Trump Tariff Strategy Faces Fresh Legal Blow as U.S. Court Rejects Global 10% Duties
· Korea IT TimesA major pillar of President Donald Trump’s aggressive tariff agenda has come under renewed legal pressure after a U.S. trade court ruled against the administration’s attempt to impose a universal 10% tariff on global imports.
The ruling marks the second major judicial setback for Trump’s trade policy after earlier legal challenges surrounding the administration’s use of emergency economic powers. Analysts say the decision could significantly weaken the legal foundation of Trump’s broader “America First” tariff strategy ahead of the U.S. presidential election.
The United States Court of International Trade ruled on Wednesday that the Trump administration unlawfully used Section 122 of the Trade Act to justify the worldwide tariff measure. The court said the administration failed to meet the legal requirements necessary to invoke the emergency tariff authority and permanently blocked tariff collection from the importing companies involved in the lawsuit.
Judges also ordered the U.S. government to refund previously collected tariffs with interest, a decision that could increase financial pressure on the administration while encouraging additional legal challenges from other importers.
The case has drawn particular attention because it directly questions the scope of presidential authority over trade policy. Legal experts noted that the decision goes beyond a procedural dispute and instead places meaningful limits on how far a president can unilaterally expand tariff powers.

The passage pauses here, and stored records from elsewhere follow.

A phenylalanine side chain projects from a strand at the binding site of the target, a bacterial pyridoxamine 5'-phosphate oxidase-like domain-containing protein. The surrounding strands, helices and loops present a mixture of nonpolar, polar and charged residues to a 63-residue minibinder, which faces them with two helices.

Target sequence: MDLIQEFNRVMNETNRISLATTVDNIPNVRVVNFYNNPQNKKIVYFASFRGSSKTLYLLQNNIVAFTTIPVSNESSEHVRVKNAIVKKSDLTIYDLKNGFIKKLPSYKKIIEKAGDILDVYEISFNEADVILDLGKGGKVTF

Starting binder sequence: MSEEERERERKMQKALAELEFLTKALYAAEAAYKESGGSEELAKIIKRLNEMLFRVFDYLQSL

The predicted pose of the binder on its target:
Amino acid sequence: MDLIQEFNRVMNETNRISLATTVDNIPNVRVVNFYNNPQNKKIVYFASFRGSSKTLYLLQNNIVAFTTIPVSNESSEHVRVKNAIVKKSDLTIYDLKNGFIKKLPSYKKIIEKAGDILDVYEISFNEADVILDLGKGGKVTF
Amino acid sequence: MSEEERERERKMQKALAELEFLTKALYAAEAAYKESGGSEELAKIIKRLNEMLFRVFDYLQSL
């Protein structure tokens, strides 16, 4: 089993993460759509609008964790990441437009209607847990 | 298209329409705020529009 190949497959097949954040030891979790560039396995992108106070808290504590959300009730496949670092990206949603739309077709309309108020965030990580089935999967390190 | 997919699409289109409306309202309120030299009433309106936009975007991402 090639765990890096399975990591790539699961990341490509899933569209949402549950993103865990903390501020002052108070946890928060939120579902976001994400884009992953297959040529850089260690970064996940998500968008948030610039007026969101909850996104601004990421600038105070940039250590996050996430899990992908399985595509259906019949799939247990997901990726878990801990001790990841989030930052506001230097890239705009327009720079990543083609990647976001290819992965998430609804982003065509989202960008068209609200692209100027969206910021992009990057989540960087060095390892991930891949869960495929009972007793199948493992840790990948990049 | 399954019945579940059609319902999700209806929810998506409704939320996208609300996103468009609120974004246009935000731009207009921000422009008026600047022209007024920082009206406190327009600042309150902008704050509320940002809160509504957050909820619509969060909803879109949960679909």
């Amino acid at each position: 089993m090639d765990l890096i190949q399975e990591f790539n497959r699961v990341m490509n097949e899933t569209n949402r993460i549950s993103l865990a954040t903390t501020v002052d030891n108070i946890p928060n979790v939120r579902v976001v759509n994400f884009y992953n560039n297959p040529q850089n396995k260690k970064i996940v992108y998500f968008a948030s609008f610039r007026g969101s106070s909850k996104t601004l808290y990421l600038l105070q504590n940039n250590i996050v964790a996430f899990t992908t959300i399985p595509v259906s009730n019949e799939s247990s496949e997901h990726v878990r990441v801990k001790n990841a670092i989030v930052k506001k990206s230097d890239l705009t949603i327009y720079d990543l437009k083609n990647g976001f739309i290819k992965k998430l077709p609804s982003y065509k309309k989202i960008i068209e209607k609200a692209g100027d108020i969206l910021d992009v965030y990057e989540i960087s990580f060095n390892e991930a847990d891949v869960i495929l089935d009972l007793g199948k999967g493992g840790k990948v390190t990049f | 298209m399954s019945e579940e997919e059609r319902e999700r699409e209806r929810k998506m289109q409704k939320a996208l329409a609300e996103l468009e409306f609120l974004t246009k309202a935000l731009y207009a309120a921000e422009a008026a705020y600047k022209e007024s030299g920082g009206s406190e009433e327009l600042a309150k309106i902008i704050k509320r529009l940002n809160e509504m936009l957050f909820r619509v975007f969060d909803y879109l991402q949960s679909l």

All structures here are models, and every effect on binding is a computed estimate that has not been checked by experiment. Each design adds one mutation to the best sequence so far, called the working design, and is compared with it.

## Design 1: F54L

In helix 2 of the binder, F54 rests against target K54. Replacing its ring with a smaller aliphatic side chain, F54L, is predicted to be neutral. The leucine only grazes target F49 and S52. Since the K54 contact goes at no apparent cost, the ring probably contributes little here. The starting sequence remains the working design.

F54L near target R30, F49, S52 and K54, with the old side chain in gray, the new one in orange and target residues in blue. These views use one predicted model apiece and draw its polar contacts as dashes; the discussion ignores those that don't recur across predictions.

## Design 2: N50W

Trump had previously turned to Section 122 of the Trade Act after the Supreme Court of the United States reportedly rejected his administration’s attempt to use the International Emergency Economic Powers Act (IEEPA) to implement reciprocal tariffs earlier this year. Section 122 allows a U.S. president to impose temporary emergency tariffs for up to 150 days in response to severe balance-of-payments problems.
However, the court concluded that the administration improperly treated chronic trade deficits as equivalent to a balance-of-payments crisis. Judges argued that the existence of a large trade deficit alone does not justify the use of emergency economic powers under the statute.

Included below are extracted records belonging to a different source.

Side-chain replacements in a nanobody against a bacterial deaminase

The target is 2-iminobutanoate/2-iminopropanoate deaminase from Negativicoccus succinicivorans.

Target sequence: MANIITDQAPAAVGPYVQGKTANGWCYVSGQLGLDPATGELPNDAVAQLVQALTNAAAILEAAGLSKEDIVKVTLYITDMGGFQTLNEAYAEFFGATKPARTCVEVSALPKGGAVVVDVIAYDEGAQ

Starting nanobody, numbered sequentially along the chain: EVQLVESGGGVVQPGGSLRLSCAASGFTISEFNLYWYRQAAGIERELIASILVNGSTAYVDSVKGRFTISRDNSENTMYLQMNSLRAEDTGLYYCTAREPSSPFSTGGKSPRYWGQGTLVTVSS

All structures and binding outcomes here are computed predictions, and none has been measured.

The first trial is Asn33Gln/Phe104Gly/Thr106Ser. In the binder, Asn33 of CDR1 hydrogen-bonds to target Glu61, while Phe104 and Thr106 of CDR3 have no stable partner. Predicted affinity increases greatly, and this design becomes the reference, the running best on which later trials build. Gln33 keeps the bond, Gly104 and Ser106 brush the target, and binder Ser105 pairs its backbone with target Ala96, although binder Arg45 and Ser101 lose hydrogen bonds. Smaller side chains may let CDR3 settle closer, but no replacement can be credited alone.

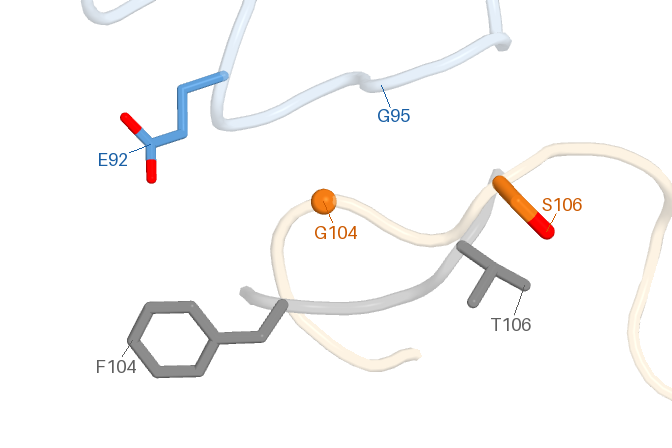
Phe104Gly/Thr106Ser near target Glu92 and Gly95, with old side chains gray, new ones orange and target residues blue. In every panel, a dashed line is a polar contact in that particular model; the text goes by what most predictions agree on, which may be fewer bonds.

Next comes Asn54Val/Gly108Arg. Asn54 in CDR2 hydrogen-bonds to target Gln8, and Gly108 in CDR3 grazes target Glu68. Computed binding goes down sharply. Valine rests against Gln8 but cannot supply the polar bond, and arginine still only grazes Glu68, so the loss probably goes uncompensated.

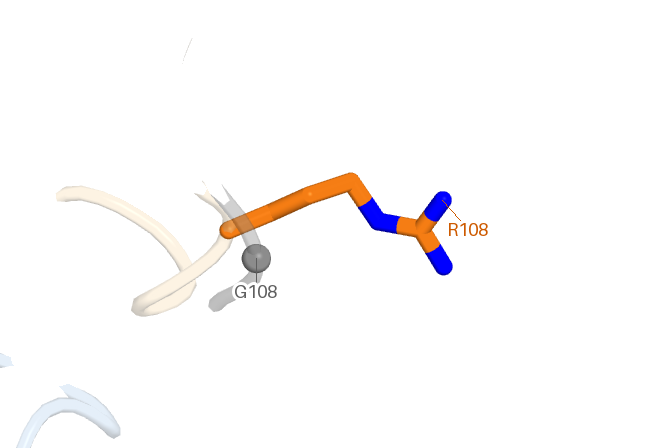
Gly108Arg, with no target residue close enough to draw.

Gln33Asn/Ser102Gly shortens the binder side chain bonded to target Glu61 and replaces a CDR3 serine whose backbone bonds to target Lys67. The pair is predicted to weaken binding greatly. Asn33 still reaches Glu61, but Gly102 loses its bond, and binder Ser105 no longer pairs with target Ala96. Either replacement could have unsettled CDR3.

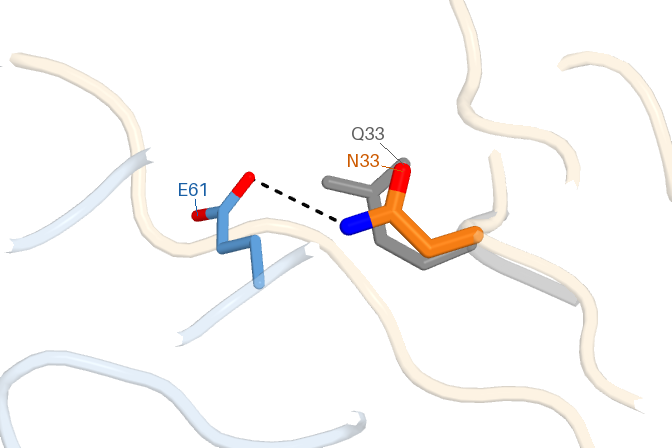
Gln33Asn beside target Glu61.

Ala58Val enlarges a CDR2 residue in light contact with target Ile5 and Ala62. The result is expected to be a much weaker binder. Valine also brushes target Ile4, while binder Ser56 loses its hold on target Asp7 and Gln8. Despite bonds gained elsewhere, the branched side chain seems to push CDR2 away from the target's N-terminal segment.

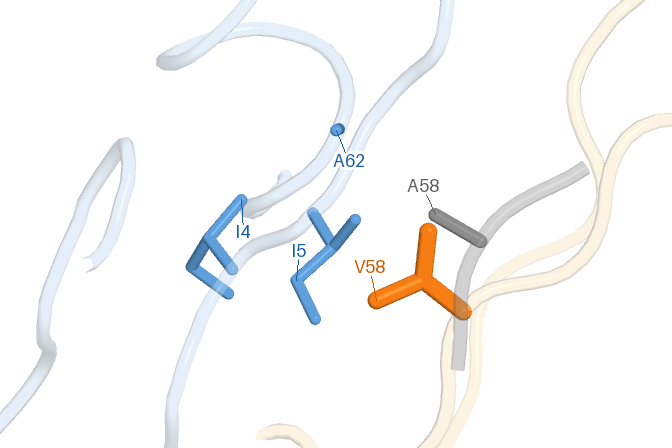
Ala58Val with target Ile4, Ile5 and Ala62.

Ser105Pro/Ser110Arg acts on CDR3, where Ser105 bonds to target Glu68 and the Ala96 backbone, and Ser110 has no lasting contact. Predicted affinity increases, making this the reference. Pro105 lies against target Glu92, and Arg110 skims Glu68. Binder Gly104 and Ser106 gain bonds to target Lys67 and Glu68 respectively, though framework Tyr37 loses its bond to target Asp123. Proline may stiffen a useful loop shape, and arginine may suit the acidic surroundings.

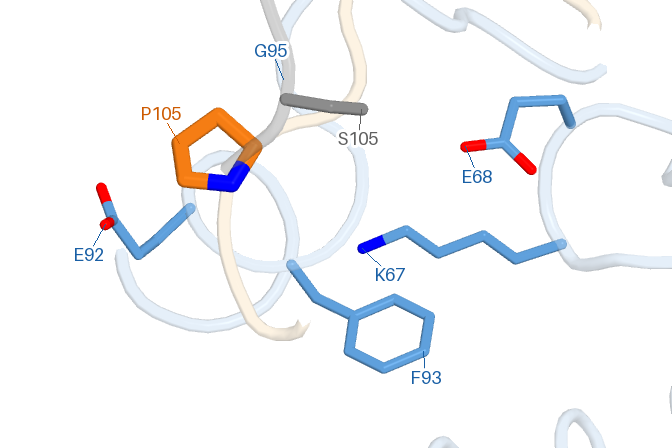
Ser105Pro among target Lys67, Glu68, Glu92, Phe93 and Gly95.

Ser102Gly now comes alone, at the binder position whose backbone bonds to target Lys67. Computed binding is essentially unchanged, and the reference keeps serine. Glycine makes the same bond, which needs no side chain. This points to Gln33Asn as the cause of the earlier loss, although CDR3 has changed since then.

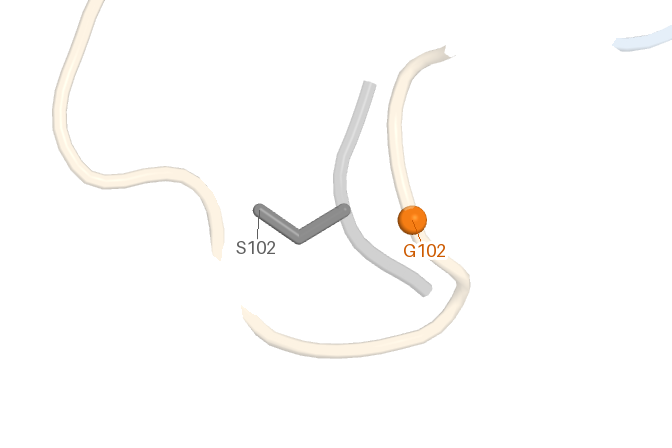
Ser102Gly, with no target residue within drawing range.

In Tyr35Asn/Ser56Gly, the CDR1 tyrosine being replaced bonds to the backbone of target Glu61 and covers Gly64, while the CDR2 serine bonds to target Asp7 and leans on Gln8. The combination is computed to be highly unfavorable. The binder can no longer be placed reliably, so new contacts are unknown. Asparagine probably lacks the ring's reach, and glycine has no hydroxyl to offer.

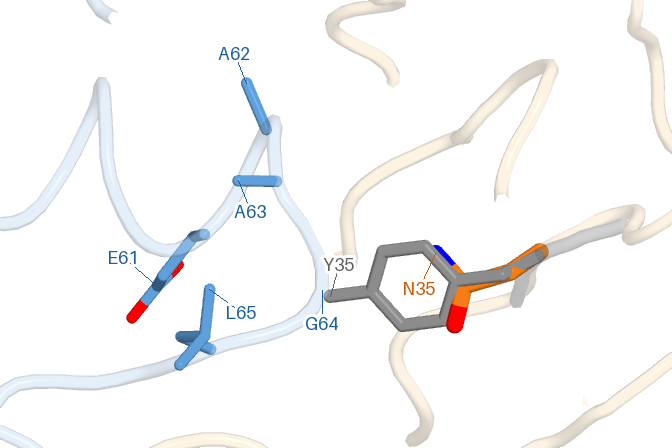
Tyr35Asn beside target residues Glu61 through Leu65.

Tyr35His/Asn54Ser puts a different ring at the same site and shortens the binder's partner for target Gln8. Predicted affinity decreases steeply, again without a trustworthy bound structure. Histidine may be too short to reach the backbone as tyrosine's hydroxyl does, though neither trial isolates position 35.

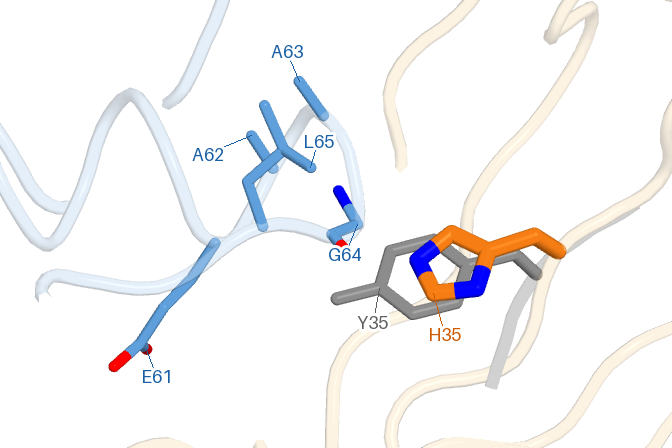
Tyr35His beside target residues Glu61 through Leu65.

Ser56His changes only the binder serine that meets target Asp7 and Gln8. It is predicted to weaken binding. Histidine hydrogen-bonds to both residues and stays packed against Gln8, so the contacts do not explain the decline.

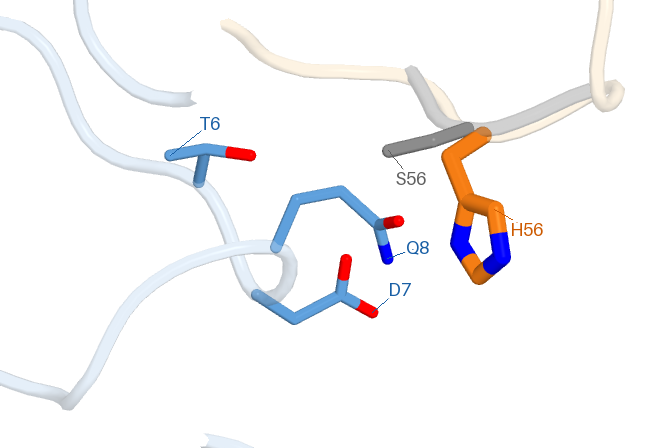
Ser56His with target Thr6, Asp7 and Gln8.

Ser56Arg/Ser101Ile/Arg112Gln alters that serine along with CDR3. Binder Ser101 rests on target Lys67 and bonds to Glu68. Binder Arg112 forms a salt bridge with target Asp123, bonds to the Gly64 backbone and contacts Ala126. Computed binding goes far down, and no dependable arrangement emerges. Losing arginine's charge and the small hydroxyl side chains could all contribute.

Trade attorneys and policy analysts believe the ruling could have broader implications for future unilateral tariff actions by U.S. administrations. For Trump, whose economic platform heavily emphasizes tougher trade measures and domestic manufacturing protection, the decision may complicate efforts to revive large-scale tariff policies if reelected.

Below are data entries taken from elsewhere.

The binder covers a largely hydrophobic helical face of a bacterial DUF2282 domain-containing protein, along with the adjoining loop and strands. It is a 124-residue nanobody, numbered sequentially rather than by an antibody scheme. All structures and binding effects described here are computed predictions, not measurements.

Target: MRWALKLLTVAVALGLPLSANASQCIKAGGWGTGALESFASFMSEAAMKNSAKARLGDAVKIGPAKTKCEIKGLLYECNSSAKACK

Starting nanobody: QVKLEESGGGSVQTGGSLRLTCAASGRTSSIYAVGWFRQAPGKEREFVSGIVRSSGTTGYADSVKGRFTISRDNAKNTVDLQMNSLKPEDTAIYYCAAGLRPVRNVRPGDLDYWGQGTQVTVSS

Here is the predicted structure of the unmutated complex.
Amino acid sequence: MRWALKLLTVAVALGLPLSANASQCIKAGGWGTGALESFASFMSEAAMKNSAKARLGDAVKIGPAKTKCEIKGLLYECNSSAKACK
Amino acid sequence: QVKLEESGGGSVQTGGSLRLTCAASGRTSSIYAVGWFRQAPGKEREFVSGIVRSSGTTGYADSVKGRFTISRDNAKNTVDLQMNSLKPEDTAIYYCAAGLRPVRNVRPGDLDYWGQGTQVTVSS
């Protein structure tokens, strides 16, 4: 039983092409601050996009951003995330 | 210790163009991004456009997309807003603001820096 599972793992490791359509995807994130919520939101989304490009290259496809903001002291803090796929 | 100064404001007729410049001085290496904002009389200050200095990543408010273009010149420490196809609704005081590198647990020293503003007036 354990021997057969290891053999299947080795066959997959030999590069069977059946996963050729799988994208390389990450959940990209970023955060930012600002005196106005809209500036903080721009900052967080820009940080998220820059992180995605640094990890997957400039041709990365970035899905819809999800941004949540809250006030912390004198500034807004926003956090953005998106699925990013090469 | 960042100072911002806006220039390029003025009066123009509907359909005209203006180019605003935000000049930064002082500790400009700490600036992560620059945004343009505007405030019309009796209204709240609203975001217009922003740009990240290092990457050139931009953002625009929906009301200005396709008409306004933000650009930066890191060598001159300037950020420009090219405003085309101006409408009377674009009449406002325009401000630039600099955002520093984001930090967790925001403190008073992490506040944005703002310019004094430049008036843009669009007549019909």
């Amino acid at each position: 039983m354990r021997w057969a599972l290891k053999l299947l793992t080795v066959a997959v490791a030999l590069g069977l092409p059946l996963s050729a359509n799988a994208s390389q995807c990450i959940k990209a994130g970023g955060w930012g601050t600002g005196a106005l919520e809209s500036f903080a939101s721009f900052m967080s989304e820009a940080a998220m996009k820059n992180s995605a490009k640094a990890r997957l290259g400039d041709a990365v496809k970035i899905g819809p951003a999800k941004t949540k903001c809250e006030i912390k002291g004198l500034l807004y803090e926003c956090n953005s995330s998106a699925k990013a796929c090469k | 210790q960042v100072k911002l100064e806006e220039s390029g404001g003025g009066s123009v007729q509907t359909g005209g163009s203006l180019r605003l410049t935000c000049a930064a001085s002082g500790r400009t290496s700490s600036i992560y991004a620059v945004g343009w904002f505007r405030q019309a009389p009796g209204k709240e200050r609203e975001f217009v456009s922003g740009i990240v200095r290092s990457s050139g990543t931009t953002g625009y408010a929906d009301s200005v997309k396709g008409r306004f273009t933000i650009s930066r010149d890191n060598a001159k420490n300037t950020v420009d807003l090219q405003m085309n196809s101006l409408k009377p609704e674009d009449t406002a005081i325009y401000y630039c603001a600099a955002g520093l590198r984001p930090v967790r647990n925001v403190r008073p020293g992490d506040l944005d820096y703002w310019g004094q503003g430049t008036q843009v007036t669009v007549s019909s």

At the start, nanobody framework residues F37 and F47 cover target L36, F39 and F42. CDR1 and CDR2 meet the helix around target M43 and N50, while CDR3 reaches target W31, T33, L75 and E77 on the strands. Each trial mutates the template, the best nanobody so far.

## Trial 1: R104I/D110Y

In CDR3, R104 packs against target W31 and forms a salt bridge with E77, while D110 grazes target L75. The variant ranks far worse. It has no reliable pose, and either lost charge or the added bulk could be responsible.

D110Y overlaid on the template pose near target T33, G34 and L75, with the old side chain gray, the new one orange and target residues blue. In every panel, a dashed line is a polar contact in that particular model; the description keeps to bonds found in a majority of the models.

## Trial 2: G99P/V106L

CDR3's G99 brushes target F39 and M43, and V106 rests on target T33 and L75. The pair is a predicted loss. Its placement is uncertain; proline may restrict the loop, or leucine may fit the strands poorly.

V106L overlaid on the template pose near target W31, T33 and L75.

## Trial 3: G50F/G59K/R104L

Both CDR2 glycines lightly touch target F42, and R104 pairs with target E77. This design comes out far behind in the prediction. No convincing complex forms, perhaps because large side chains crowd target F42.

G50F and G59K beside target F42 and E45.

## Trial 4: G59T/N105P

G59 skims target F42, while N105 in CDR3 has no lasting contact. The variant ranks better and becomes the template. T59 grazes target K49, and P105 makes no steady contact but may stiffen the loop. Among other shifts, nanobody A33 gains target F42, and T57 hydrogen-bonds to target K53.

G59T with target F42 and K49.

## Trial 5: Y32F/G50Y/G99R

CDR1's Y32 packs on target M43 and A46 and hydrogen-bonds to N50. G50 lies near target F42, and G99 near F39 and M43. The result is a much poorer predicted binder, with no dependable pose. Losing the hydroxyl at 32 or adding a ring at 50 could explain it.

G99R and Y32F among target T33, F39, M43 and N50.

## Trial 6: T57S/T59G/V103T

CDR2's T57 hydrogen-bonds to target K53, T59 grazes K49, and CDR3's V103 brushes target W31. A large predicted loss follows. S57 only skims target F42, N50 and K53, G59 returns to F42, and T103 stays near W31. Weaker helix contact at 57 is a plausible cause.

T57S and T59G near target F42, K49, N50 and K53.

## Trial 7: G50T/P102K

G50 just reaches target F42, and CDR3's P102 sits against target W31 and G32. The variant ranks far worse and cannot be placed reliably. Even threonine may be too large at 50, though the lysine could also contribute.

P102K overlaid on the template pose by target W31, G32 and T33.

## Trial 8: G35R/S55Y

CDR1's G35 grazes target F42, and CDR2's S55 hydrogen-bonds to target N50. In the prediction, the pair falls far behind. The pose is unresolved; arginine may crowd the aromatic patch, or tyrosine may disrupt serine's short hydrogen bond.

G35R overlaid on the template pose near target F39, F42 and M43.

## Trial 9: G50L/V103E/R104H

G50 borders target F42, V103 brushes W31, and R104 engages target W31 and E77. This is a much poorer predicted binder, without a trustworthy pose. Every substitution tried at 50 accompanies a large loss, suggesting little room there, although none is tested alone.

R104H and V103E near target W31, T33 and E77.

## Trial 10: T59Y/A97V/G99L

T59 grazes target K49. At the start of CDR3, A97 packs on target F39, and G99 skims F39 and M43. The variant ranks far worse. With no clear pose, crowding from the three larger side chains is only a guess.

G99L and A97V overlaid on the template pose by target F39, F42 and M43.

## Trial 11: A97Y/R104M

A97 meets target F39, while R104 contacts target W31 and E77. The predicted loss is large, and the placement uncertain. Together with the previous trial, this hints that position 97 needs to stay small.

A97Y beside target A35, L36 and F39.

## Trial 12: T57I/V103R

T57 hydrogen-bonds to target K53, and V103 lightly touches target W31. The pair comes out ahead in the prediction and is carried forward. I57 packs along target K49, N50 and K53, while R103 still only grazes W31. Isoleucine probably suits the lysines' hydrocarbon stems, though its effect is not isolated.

The court’s order currently applies only to the importers directly involved in the lawsuit. Judges declined requests to immediately extend the ruling to all importers nationwide, meaning the broader tariff framework remains temporarily in place while additional legal and political battles continue.
U.S. media outlets described the decision as another legal fracture in Trump’s trade strategy. Some analysts also noted that the Section 122 tariff program itself was already scheduled to expire in July, fueling speculation that the White House had been exploring alternative tariff mechanisms even before the ruling was issued.